Sun Jiachen, Feng Ling, Xie Jiarong, Ma Xiao, Wang Dashun, Hu Yanqing
School of Data and Computer Science, Sun Yat-sen University, Guangzhou, 510006, China.
School of Electronics and Information Technology, Sun Yat-sen University, Guangzhou, 510006, China.
Nat Commun. 2020 Jan 29;11(1):574. doi: 10.1038/s41467-020-14418-6.
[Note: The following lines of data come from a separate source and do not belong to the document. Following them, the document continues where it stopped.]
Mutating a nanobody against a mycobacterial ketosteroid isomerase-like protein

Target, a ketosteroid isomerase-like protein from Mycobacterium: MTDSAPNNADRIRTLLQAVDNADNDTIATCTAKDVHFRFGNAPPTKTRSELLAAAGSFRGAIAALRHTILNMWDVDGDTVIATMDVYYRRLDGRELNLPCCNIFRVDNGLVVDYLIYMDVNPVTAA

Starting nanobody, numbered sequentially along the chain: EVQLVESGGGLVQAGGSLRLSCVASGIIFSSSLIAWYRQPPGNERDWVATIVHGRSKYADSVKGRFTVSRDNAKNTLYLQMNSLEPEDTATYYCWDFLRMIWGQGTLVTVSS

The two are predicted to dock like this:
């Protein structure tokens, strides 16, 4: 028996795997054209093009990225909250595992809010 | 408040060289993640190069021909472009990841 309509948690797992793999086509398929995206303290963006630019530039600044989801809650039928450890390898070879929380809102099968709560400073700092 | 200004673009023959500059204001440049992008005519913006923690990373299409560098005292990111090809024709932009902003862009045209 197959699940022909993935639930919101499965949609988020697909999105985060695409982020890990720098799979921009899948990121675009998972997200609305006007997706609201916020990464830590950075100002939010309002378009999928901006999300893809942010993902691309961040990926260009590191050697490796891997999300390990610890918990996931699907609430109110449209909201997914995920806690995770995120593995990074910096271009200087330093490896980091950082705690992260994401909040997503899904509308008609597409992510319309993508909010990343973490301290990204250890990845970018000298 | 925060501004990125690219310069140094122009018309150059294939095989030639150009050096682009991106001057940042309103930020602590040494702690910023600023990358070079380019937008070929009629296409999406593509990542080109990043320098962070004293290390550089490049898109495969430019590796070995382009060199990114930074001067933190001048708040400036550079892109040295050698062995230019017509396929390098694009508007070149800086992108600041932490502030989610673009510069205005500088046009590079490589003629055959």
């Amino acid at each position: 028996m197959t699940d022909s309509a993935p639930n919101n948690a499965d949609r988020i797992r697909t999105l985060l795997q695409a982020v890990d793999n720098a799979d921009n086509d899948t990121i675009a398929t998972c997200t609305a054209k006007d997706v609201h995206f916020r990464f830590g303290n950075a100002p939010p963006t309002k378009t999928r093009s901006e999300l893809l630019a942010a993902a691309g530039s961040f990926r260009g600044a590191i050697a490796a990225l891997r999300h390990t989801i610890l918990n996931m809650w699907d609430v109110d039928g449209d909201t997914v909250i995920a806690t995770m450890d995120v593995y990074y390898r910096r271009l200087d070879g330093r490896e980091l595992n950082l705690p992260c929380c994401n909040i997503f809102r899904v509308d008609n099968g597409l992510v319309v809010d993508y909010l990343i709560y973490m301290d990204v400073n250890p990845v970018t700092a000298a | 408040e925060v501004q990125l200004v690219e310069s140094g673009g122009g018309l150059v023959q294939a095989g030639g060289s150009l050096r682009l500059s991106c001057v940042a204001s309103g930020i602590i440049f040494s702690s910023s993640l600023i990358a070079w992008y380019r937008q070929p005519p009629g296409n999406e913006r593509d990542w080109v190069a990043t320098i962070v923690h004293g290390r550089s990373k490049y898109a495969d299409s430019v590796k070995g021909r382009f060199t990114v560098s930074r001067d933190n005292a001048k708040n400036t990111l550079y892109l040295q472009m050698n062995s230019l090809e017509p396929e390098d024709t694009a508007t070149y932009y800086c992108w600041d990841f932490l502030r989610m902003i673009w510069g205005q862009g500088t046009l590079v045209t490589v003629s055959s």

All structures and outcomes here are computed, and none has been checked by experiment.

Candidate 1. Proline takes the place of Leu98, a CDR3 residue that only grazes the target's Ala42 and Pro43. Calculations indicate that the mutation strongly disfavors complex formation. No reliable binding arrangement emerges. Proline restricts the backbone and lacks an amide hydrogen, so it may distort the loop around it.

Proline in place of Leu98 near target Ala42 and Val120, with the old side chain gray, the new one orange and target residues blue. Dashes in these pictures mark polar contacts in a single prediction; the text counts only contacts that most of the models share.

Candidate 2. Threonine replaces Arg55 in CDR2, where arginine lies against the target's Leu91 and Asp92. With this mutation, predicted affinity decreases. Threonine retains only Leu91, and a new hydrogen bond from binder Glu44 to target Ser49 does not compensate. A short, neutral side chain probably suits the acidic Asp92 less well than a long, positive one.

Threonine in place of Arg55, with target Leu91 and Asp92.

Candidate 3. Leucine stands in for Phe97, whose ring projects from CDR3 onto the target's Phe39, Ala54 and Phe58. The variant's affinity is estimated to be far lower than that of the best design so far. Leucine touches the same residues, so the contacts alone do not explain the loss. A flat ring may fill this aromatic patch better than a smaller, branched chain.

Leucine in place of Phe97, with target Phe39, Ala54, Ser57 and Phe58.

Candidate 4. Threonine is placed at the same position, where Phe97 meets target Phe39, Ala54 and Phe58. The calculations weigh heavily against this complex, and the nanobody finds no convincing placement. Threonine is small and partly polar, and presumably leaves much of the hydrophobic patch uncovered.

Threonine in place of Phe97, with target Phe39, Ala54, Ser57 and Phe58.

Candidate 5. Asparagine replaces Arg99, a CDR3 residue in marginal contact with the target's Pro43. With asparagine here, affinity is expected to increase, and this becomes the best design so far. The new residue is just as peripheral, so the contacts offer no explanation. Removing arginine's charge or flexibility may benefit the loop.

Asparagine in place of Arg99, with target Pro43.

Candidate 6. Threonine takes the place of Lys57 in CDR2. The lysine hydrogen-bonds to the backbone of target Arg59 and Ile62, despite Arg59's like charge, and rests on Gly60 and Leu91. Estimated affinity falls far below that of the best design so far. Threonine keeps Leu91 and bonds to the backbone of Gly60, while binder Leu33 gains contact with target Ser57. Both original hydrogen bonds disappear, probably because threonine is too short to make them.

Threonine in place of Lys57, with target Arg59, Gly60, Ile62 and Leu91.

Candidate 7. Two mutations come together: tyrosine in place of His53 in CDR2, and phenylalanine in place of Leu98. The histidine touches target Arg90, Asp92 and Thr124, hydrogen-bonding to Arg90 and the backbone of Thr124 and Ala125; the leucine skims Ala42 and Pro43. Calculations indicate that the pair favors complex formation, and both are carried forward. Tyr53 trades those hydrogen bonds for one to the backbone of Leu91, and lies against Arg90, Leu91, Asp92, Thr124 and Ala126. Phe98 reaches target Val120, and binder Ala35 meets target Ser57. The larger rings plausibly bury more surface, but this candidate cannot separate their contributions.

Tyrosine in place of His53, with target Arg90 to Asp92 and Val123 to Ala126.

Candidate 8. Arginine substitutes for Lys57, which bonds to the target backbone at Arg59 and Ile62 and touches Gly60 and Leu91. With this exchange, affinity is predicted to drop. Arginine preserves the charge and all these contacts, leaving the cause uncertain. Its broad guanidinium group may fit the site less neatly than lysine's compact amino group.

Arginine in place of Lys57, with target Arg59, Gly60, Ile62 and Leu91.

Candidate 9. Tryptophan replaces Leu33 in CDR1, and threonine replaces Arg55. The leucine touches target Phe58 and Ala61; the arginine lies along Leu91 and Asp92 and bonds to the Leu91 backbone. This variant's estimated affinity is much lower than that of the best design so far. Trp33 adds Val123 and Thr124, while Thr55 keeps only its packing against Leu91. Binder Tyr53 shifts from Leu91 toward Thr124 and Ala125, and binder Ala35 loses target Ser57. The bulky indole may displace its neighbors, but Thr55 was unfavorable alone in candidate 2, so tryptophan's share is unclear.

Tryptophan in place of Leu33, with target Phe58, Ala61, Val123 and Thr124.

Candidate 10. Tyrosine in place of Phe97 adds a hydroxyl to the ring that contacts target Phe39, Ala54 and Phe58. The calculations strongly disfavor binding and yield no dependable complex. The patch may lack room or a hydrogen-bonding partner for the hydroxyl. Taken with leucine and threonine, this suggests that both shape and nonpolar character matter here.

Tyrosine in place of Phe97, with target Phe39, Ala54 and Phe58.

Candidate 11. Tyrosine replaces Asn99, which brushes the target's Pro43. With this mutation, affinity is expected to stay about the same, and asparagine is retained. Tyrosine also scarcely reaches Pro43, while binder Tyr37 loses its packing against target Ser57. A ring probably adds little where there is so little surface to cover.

Structure prediction is an important and widely studied problem in network science and machine learning, finding its applications in various fields. Despite the significant progress in prediction algorithms, the fundamental predictability of structures remains unclear, as networks' complex underlying formation dynamics are usually unobserved or difficult to describe. As such, there has been a lack of theoretical guidance on the practical development of algorithms for their absolute performances. Here, for the first time, we find that the normalized shortest compression length of a network structure can directly assess the structure predictability. Specifically, shorter binary string length from compression leads to higher structure predictability. We also analytically derive the origin of this linear relationship in artificial random networks. In addition, our finding leads to analytical results quantifying maximum prediction accuracy, and allows the estimation of the network dataset potential values through the size of the compressed network data file.
结构预测是网络科学和机器学习中一个重要且被广泛研究的问题,在各个领域都有其应用。尽管预测算法取得了显著进展,但结构的基本可预测性仍不明确,因为网络复杂的潜在形成动态通常难以观察或描述。因此,在算法实际开发以实现其绝对性能方面缺乏理论指导。在此,我们首次发现网络结构的归一化最短压缩长度可以直接评估结构可预测性。具体而言,压缩得到的二进制字符串长度越短,结构可预测性越高。我们还通过分析得出了人工随机网络中这种线性关系的起源。此外,我们的发现得出了量化最大预测准确性的分析结果,并允许通过压缩网络数据文件的大小来估计网络数据集的潜在价值。